- Written by: Michael Mierendorf
- Directed by: Michael Mierendorf
- Narrated by: Christopher Reeve
- Country of origin: United States

Production
- Executive producer: Sheila Nevins
- Producer: Michael Mierendorf
- Running time: 55 minutes
- Production company: Michael Mierendorf Productions

Original release
- Network: HBO
- Release: October 8, 1996

= Without Pity: A Film About Abilities =

Without Pity: A Film About Abilities is a 1996 American television documentary film narrated by Christopher Reeve. This documentary celebrates the efforts of those with disabilities to live full, productive lives. It originally premiered on HBO on October 8, 1996.

==Summary==
The viewers meet a cross section of Americans in the film.
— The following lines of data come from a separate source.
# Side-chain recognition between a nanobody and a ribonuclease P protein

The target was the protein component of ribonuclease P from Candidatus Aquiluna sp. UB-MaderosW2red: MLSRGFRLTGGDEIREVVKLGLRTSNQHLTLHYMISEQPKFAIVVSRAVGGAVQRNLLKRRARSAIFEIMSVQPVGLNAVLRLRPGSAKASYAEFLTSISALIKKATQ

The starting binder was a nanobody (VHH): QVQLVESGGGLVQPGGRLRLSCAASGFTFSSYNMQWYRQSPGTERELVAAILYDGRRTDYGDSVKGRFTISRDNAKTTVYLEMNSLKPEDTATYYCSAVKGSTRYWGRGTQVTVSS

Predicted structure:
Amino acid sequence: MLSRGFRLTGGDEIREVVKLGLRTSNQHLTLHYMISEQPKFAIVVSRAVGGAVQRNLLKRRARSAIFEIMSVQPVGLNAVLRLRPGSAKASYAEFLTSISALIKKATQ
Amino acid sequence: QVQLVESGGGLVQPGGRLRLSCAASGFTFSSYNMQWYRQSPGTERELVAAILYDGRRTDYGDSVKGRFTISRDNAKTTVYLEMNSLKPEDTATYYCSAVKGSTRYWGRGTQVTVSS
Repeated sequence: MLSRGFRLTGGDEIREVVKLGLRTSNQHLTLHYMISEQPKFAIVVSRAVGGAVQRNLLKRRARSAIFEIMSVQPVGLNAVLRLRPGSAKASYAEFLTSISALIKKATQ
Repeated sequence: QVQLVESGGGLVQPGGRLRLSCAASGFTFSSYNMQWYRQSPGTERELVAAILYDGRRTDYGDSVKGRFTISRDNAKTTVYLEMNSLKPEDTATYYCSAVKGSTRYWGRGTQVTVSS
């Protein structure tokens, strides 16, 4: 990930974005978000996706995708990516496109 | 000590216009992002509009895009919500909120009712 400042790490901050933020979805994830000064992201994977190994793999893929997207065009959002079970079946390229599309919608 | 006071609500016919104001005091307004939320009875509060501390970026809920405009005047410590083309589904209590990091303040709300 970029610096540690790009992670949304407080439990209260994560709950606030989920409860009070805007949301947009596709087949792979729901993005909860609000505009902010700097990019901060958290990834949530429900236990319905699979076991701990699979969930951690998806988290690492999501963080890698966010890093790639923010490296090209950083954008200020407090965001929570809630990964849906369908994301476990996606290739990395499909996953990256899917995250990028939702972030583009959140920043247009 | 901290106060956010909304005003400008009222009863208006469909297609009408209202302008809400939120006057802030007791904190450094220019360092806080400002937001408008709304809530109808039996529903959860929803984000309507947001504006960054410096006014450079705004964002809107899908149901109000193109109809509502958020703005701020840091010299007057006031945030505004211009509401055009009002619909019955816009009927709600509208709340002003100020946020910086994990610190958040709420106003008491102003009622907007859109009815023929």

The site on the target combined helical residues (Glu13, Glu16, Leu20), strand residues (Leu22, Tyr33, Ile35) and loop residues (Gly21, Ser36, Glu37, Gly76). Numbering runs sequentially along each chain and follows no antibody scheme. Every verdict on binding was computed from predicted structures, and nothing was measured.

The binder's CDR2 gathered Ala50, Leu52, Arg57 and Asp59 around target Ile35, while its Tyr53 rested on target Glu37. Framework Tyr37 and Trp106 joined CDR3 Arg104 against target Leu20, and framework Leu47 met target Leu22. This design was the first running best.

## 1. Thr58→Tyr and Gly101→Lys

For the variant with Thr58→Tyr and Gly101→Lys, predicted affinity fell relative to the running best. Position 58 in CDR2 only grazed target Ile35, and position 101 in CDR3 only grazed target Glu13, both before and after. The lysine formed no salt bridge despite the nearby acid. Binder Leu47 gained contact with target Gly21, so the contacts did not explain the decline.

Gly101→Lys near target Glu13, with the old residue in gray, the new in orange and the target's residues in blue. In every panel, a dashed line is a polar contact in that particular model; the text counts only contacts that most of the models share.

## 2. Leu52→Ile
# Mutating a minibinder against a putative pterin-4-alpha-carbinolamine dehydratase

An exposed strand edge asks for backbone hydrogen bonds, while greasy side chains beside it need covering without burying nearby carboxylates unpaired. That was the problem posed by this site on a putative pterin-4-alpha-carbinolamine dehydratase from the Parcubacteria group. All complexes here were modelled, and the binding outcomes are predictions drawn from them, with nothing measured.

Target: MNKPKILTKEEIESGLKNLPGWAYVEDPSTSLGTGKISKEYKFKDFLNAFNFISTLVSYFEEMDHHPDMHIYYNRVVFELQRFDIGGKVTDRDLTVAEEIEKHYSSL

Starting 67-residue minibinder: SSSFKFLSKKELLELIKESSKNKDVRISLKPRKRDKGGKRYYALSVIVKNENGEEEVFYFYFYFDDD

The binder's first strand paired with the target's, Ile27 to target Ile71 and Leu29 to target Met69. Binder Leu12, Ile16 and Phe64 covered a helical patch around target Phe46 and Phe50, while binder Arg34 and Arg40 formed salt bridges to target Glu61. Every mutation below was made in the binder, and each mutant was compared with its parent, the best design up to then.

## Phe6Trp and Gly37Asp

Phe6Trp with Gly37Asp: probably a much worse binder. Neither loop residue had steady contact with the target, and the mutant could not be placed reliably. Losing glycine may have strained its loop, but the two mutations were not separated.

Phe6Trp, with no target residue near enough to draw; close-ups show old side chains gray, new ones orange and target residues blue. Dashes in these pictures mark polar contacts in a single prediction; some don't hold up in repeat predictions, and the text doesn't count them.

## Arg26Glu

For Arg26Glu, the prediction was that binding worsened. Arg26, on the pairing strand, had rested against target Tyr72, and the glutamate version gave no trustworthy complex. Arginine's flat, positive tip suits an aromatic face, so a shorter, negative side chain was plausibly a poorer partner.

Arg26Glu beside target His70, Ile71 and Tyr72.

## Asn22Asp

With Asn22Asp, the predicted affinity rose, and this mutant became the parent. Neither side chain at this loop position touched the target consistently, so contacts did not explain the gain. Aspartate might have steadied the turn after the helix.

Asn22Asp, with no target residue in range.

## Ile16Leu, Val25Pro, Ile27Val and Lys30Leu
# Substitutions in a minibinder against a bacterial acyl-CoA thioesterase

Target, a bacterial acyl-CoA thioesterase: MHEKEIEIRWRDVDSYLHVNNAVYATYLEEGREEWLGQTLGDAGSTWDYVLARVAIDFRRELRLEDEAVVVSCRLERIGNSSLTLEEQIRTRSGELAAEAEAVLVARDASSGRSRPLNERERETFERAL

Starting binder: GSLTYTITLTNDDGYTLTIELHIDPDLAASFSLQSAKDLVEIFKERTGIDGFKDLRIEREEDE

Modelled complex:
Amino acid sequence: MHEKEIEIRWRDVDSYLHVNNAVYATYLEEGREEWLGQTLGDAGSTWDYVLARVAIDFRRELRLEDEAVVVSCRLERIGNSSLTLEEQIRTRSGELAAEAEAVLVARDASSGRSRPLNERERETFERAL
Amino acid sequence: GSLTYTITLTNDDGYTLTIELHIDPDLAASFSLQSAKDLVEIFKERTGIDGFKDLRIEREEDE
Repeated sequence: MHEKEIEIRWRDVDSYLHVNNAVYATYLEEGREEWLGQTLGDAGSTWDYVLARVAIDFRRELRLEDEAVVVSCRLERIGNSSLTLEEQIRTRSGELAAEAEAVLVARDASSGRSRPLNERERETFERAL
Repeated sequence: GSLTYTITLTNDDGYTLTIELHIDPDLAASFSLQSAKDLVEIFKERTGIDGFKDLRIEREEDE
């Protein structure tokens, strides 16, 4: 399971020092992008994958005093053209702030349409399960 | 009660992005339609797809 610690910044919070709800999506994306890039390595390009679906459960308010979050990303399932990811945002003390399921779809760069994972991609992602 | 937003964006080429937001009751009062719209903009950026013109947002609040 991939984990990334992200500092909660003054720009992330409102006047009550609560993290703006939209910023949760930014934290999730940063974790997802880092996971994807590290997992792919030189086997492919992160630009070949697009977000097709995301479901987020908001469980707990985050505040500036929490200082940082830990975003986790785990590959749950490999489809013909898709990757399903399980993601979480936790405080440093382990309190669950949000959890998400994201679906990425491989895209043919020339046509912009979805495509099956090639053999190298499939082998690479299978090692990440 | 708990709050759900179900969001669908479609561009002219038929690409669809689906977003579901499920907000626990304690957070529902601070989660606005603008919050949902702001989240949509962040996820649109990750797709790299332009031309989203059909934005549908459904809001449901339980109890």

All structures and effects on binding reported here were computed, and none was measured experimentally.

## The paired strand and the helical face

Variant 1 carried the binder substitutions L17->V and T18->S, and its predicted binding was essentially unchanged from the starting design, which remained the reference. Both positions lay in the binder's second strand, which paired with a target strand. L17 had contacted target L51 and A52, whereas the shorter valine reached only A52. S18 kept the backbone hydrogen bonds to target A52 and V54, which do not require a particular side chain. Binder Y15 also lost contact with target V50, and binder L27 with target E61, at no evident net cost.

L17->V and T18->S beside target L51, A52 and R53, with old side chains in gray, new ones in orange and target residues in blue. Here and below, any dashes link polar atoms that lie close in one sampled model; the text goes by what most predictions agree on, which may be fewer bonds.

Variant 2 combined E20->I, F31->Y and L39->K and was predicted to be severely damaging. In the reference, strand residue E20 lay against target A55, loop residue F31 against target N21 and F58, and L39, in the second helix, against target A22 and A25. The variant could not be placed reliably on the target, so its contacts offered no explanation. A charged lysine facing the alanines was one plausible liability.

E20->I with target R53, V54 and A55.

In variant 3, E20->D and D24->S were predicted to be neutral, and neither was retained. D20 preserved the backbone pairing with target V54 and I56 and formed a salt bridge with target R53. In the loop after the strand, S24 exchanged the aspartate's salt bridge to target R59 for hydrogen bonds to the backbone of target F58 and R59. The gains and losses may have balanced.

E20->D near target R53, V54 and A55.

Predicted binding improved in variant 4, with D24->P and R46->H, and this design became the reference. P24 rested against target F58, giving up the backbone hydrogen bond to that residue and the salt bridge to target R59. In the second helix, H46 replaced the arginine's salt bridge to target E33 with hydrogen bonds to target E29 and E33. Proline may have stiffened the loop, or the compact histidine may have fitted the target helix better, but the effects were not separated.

A young woman with cerebral palsy who cares for her baby, while a man with cerebral palsy lives successfully on his own after 40 years in a Colorado institution. The film takes a trip to school with a remarkable 6-year-old boy without arms or legs, visits the workplace of a blind computer expert, and meets a professor with polio who teaches the history of discrimination against people with disabilities. A young man recently made paraplegic discusses his daily battle with depression and his determination and motivation to overcome it and get on with his life.

This film applauds the resilience and potential of people with disabilities and their need to be determined to be self-sufficient.